It wasn’t until I returned from Bali in April 2012 that we touched base again, and I learned of his divorce. I had a gaelic football tournament in Seattle nearing in a few weeks, and it was also his birthday weekend. I suggested that we meet up, and invited him to come watch our games. He seemed excited, and even offered his place for me to stay. I hadn’t seen him in person in over 14 months. I was a little nervous and excited, as I had a great deal of respect for Ben as a person, and as a professional, and I knew he was recently divorced.
When he walked through the door at King’s Hardware in Seattle where my friend and I were meeting him for birthday drinks before our tournament, my heart skipped a beat. He looked so different than I remembered! His gigantic red beard was gone, he was taller than I recalled, and he had a huge beaming smile.
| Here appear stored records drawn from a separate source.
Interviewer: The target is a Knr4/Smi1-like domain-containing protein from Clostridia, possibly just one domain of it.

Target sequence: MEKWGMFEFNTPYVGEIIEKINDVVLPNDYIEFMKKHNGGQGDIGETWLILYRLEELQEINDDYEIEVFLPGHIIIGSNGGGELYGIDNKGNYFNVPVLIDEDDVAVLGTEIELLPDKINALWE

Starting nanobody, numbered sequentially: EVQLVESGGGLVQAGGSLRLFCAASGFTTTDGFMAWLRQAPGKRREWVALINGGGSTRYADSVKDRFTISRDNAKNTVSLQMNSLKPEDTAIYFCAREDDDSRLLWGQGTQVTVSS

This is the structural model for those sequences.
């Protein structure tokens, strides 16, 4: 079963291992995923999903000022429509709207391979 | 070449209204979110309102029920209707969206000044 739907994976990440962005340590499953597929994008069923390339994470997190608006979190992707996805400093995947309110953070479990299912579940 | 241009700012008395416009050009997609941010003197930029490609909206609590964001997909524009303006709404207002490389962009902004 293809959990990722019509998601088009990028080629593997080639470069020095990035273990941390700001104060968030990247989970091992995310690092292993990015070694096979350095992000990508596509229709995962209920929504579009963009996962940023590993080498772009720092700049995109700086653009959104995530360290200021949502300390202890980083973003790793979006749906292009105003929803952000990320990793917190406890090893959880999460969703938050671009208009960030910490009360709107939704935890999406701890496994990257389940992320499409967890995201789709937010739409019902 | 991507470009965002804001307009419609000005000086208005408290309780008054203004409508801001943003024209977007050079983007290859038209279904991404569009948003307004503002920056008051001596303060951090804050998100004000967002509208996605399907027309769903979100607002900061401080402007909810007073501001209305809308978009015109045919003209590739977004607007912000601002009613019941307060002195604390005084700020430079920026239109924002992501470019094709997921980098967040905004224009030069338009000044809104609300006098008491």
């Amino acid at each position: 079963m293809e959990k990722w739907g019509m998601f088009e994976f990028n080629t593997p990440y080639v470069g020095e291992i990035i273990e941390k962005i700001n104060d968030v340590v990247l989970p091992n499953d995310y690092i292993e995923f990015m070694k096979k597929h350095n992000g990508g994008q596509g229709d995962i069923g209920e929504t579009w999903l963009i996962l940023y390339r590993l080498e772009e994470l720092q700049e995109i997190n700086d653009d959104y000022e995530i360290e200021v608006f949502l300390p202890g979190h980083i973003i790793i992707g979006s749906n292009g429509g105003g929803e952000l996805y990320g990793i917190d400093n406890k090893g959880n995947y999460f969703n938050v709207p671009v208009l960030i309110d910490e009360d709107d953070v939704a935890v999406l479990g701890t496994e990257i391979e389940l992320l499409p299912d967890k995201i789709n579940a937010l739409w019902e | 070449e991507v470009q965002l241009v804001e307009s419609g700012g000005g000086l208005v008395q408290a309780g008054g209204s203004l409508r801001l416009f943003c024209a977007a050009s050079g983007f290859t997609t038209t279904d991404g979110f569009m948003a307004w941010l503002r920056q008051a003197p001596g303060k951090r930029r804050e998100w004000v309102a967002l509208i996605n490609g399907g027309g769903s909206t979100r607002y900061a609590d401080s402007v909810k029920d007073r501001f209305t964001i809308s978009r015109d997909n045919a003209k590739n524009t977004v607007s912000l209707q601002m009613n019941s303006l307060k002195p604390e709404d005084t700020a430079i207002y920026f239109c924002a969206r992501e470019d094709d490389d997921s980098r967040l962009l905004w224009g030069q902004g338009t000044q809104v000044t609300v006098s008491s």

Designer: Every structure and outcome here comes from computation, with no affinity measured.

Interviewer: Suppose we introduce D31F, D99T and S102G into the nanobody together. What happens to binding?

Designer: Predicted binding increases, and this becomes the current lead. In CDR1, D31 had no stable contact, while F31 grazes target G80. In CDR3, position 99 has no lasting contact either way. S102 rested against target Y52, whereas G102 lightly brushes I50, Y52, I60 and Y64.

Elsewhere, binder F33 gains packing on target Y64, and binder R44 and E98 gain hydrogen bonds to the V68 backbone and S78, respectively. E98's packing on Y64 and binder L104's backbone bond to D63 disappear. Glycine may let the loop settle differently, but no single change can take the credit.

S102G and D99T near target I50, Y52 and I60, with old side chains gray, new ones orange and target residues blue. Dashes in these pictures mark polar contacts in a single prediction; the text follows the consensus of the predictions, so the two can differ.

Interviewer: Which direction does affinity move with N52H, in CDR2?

He wasn’t the sad, divorced Ben I envisioned. He gave me a delicious hug, and one to my friend as well, and we all sat down for several pints in celebration of his birthday, our tournament—and why not—his divorce!
Fast forward to game day—Ben came out and watched all of our games, cheering us on with his mascot, Mochi. At one point he congratulated me with a quick half-hug, arm around the shoulder, and I realized I had a crush that was growing bigger by the minute. I was still feeling a bit conflicted about whether or not it was appropriate to make a move on my recently divorced and yet oh-so-beautiful and talented friend…
That evening, Ben joined us as we celebrated our victory with pints at an Irish Pub. I was drinking a little quicker than usual because I was nervous, and knew I was likely to do something “ballsy,” like attempt a kiss. OH, and there may have been a Victory cup full of rum. Anyway…
Sure enough, at some point the time felt right. I remembered something he had told me in our chats— that he was going to be open to trying new things, not saying no to anything.
“Remember that whole ‘not saying no to new opportunities’ thing…?” I asked.
“Yes,” he replied.
“What if I were to kiss you?”
“I would not say no.”
“Right here? Like, if I kissed you right here in the bar?”
“I would not say no.”
And so I kissed him.
And I was officially hooked. Enamoured. Twitterpated, if you will (see what I did there?)
So there you have it.
I fell in love with an amazing guy I met via Twitter.
We still argue about who made the first move…
Are you using Twitter yet? Feel free to follow me if you enjoyed this post!
Have you had any awesome, entertaining, or downright strange connections via Twitter? I’d love to hear about it!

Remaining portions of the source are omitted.